Add to that the lack of any genuine light-hearted and humourous scenes, hardly any emotion and a story that wasn't very engrossing, and what you have is a film that truly underwhelms in every major aspect, but for some of the impressive visual effects and 1 or 2 performances. Laura Linney is a huge miscast, I just can't see her pull off the happy- looking fake person routine naturally, whilst Ed Harris fared better here than in Stepmom, which came out in the same year as this film. & even if it had Robin in place of Jim, I still cannot really see The Truman Show be any more entertaining and watchable. Well, not under Peter Weir.


The film didn't spark my interest until the 27 min and I just wasn't able to grasp the story and under a much more capable director than Peter Weir, this would be far more entertaining and insightful as a film. A premise with promising potential as the one in this movie shouldn't be this lethargic and as boring as it is, and yet sadly it is, because of Weir. He's like the duller version of Steven Soderbergh, and I'm not a fan of his work, but for Erin Brockovich. 
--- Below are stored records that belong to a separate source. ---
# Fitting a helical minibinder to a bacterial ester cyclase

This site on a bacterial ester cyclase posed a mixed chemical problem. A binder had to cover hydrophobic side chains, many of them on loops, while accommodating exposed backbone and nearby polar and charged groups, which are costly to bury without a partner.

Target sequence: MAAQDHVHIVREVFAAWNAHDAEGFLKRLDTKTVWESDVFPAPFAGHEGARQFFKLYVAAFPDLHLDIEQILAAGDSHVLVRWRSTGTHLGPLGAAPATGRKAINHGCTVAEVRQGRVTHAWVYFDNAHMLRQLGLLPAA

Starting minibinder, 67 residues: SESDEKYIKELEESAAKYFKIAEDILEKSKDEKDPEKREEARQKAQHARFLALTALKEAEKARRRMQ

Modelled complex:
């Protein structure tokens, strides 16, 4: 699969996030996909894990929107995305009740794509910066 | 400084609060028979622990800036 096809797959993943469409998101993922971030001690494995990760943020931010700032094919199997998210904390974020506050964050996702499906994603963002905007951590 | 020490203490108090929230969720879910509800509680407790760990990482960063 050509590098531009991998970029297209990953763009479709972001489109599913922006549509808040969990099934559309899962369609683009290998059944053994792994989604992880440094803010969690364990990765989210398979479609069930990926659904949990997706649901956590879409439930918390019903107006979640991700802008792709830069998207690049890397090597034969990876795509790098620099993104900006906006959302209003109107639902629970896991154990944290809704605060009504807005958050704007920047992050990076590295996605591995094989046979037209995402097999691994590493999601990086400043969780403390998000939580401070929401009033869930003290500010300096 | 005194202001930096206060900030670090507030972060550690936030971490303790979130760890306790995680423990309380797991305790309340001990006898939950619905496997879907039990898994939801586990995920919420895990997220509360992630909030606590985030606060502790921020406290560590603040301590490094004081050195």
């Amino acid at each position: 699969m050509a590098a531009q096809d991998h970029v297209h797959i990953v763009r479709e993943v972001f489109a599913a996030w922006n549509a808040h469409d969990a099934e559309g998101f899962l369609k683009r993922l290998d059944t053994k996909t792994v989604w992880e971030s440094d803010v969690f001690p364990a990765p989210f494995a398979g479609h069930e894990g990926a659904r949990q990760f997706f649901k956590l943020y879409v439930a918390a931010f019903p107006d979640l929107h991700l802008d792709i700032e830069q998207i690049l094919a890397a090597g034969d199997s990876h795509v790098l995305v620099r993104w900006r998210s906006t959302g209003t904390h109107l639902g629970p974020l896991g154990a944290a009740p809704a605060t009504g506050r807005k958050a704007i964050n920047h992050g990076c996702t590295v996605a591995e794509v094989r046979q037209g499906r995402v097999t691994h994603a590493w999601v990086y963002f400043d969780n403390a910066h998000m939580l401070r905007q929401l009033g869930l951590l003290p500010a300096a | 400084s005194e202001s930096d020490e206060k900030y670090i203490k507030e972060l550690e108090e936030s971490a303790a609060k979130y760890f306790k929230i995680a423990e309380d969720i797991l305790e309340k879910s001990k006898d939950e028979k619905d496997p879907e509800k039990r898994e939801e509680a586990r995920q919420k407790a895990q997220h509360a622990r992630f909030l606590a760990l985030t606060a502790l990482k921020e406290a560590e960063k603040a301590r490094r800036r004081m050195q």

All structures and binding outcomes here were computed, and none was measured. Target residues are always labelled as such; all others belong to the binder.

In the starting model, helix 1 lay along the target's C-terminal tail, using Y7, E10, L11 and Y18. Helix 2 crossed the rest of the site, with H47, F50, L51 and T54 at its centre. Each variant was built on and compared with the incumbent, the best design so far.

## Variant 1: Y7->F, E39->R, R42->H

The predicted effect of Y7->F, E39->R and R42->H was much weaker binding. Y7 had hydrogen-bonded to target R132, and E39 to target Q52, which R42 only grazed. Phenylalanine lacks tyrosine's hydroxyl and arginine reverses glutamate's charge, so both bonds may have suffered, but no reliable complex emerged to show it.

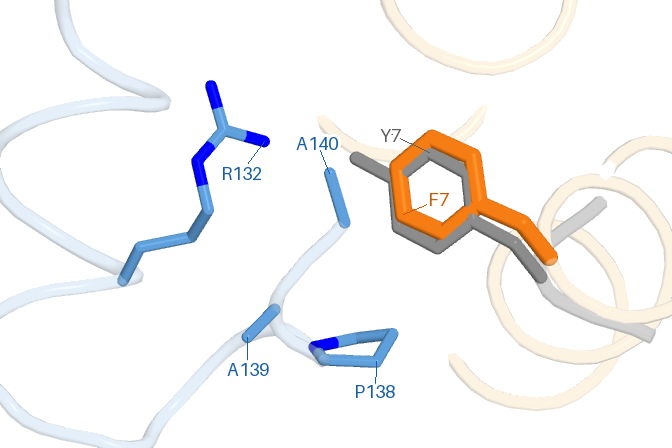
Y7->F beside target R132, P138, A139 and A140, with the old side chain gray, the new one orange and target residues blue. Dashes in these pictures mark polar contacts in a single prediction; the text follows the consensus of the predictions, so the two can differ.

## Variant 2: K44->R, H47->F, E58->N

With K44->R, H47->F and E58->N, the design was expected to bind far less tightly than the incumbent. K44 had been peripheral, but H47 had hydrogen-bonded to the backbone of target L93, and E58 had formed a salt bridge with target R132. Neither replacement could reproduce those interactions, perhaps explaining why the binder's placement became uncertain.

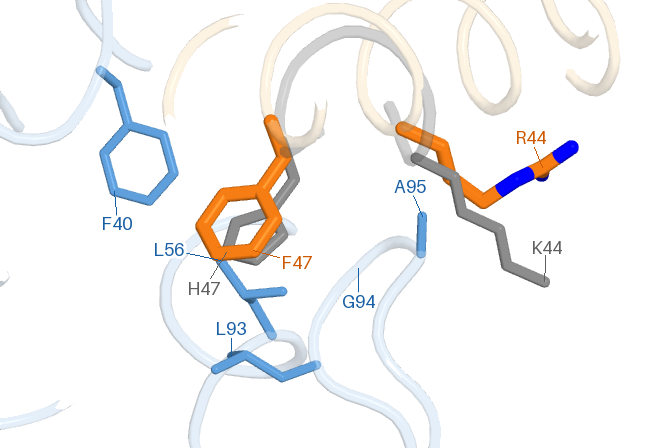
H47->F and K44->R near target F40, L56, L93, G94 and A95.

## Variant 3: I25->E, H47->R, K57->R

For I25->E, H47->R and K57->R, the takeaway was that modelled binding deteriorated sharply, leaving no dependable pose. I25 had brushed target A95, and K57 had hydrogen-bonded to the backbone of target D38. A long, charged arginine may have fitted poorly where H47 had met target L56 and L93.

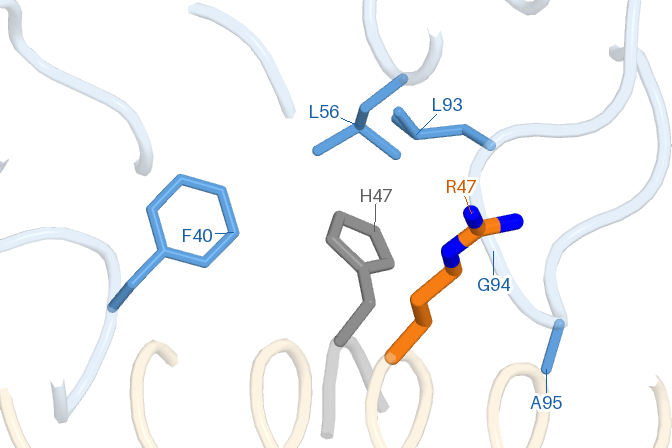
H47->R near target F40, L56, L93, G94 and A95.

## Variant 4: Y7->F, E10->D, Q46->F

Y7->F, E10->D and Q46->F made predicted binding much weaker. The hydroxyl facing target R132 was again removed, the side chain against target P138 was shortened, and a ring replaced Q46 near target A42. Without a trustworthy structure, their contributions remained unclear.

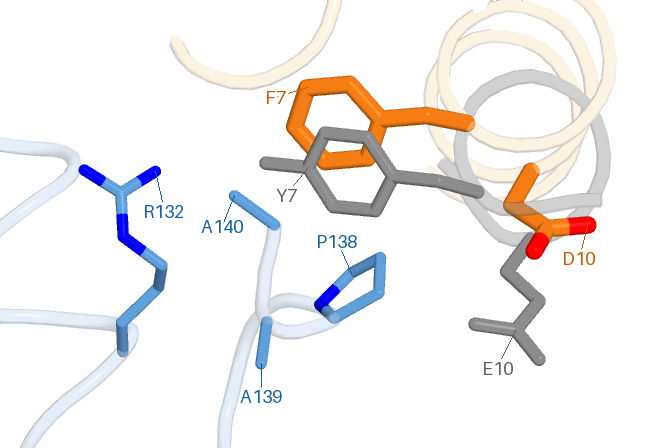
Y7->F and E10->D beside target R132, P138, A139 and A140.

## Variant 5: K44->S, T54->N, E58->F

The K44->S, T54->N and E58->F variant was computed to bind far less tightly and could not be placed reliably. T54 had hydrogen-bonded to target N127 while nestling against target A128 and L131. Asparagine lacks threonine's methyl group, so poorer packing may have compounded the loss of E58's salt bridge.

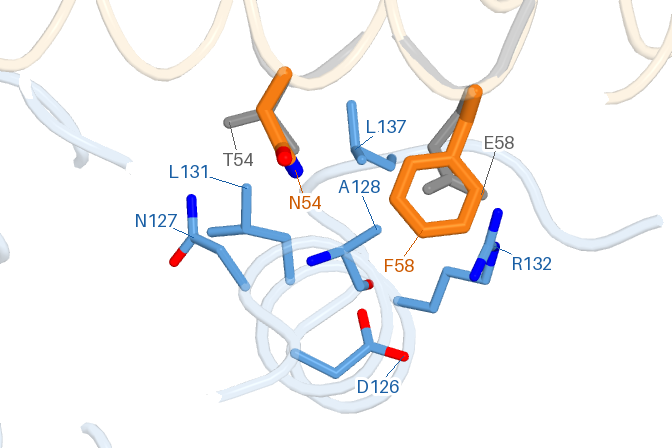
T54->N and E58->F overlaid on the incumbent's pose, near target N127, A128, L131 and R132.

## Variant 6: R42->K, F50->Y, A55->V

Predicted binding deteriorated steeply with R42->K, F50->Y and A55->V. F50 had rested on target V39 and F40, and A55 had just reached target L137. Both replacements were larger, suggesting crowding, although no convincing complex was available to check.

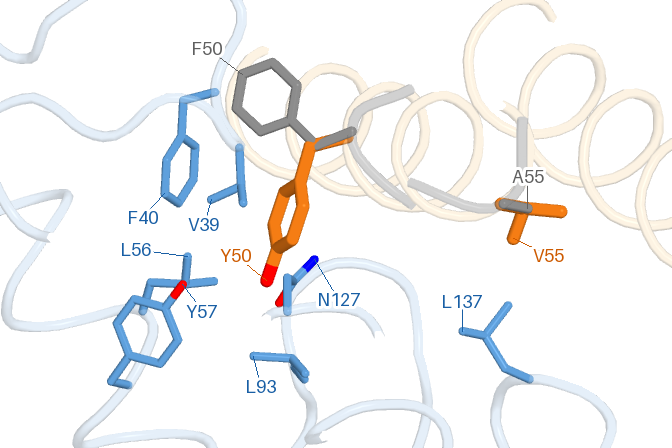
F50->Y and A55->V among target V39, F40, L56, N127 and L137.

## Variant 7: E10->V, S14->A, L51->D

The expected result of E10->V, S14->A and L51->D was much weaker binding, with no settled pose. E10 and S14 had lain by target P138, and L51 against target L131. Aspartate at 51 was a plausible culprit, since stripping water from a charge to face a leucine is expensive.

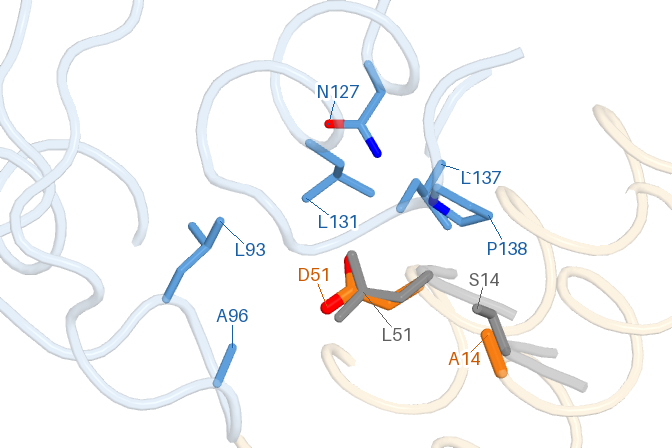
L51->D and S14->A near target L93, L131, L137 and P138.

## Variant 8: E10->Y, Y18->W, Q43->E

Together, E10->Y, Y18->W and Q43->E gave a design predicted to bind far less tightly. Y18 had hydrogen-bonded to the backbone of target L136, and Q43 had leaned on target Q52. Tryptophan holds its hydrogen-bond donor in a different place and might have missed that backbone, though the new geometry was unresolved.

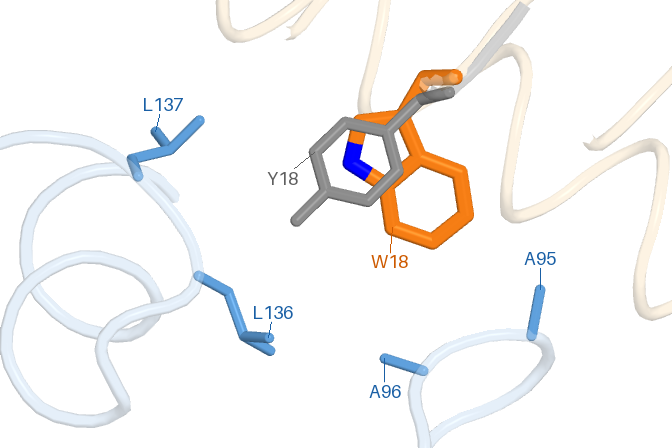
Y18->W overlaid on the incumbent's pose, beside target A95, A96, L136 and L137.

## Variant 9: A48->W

The Truman Show is not terrible and it's not that a lot of what happens doesn't make sense - it's just a frustrating, yet mostly ordinary experience and watching it today I could see how I never latched onto this movie back in 1998, despite all of its plaudits. 

The film bored me until the 55th minute and despite its profoundly overwhelming and popular showing, again it is yet another one of those movies whereby watching it I couldn't understand why it was lauded. For a film that is supposed to dig deep into and explore the concept of reality TV, it ends up saying frankly very little about it. 





Final Verdict:

When Jim Carrey accepted the award for Best Comic Performance of the year for Liar Liar during the 1997 MTV Movie Awards, he thanked his fans by saying ''they have always supported my comedies, but they don't know how to take me in drama''. He showed in Doing Time on Maple Drive, Eternal Sunshine of the Spotless Mind and Man on The Moon how effective he can be as a dramatic actor, but serious roles have been very few and sadly, he just never had more of those bigger and better drama and non-comedic movies that he deserved. 


Those looking for a meatier and edgier movie ought to look elsewhere, and though The Truman Show isn't it and that it could have done with more meatier and edgier moments, it's fair for me to say, it just never blew me away as much as I'd hoped it would do. 


Under Peter Weir's vision, this is a case of all talk, and rarely any substance.